*The problem*: Provide only the number of lines below that hold "drops".

****************************************

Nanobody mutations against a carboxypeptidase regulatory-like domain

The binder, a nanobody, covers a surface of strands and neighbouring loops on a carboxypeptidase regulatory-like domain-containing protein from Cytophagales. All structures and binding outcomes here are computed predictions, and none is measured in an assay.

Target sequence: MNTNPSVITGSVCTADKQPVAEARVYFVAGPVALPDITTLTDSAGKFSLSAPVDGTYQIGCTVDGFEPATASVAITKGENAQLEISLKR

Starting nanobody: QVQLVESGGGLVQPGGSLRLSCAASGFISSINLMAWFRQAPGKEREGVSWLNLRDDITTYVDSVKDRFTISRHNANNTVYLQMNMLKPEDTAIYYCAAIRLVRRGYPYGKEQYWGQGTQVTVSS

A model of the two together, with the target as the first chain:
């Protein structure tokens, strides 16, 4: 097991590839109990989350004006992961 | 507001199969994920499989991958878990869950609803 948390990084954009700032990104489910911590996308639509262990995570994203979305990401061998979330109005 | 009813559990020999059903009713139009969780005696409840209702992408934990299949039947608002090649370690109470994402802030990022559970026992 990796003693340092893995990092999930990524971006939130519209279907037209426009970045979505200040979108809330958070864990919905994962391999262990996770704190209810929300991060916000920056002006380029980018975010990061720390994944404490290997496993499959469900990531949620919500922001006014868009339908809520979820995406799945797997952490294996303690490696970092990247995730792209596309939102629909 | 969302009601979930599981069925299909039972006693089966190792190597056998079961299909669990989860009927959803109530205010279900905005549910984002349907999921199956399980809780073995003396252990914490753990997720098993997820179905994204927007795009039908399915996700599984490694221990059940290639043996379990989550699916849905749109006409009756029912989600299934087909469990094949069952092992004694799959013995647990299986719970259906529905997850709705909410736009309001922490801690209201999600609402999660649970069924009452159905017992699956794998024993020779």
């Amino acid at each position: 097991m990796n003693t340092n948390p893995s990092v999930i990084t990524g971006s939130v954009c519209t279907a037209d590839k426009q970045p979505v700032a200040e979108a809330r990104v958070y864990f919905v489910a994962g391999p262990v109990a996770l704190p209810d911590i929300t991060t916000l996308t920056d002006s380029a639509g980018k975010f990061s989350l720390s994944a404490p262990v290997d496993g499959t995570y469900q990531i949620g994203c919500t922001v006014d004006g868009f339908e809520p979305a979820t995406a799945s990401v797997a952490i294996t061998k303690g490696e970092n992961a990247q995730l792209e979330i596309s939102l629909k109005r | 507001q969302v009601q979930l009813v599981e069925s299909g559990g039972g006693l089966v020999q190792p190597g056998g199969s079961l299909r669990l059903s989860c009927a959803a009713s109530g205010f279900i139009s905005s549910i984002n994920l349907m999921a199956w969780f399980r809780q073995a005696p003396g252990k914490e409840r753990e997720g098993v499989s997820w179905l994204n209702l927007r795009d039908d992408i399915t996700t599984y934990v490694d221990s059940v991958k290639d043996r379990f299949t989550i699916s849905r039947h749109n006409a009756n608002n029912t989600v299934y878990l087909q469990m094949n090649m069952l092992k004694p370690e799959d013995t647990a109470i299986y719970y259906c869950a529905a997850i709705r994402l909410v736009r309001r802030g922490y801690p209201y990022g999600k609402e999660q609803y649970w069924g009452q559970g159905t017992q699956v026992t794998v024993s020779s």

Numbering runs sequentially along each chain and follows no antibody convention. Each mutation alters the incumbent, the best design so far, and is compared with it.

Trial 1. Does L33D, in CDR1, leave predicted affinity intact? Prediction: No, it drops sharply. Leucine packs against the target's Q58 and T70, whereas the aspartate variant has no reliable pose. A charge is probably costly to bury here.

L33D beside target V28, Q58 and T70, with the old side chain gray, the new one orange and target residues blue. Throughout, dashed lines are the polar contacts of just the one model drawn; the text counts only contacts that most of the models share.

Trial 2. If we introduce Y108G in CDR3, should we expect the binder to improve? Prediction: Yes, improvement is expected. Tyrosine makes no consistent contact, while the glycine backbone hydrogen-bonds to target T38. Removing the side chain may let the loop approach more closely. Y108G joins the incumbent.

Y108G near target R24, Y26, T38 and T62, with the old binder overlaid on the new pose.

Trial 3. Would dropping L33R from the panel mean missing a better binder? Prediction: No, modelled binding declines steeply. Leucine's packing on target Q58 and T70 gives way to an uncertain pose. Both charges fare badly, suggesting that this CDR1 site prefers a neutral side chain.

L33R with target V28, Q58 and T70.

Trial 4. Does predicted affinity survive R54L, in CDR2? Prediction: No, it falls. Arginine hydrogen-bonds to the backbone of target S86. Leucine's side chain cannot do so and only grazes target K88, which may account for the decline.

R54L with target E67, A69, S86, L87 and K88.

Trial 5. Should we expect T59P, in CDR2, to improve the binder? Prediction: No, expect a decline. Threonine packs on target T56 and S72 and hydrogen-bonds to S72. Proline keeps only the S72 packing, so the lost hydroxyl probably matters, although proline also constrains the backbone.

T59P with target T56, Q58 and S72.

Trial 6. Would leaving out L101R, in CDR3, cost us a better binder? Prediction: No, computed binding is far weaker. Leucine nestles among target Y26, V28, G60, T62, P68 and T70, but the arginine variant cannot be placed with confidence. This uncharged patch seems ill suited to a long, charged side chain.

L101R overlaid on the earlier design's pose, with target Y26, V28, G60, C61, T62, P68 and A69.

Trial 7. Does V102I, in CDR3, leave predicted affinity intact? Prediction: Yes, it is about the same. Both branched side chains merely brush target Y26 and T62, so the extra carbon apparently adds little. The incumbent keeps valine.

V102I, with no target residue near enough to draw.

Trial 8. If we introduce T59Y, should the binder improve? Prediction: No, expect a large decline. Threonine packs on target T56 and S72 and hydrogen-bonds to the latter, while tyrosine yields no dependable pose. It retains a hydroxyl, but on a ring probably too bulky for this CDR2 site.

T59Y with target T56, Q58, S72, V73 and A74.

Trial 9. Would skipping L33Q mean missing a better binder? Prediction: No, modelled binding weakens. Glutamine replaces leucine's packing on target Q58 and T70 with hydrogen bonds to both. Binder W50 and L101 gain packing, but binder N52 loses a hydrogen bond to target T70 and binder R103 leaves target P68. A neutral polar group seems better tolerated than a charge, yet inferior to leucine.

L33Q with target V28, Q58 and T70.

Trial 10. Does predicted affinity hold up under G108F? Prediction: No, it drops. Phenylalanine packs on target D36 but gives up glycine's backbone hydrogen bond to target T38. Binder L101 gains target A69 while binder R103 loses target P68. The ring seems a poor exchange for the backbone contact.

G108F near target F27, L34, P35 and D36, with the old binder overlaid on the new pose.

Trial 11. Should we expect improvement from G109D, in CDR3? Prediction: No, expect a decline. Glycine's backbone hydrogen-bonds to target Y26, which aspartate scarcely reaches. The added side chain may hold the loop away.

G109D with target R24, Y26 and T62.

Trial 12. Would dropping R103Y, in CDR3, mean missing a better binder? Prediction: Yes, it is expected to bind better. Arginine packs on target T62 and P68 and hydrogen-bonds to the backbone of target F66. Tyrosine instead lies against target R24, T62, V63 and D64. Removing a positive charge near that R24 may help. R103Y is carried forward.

****************************************

*Response box*: 2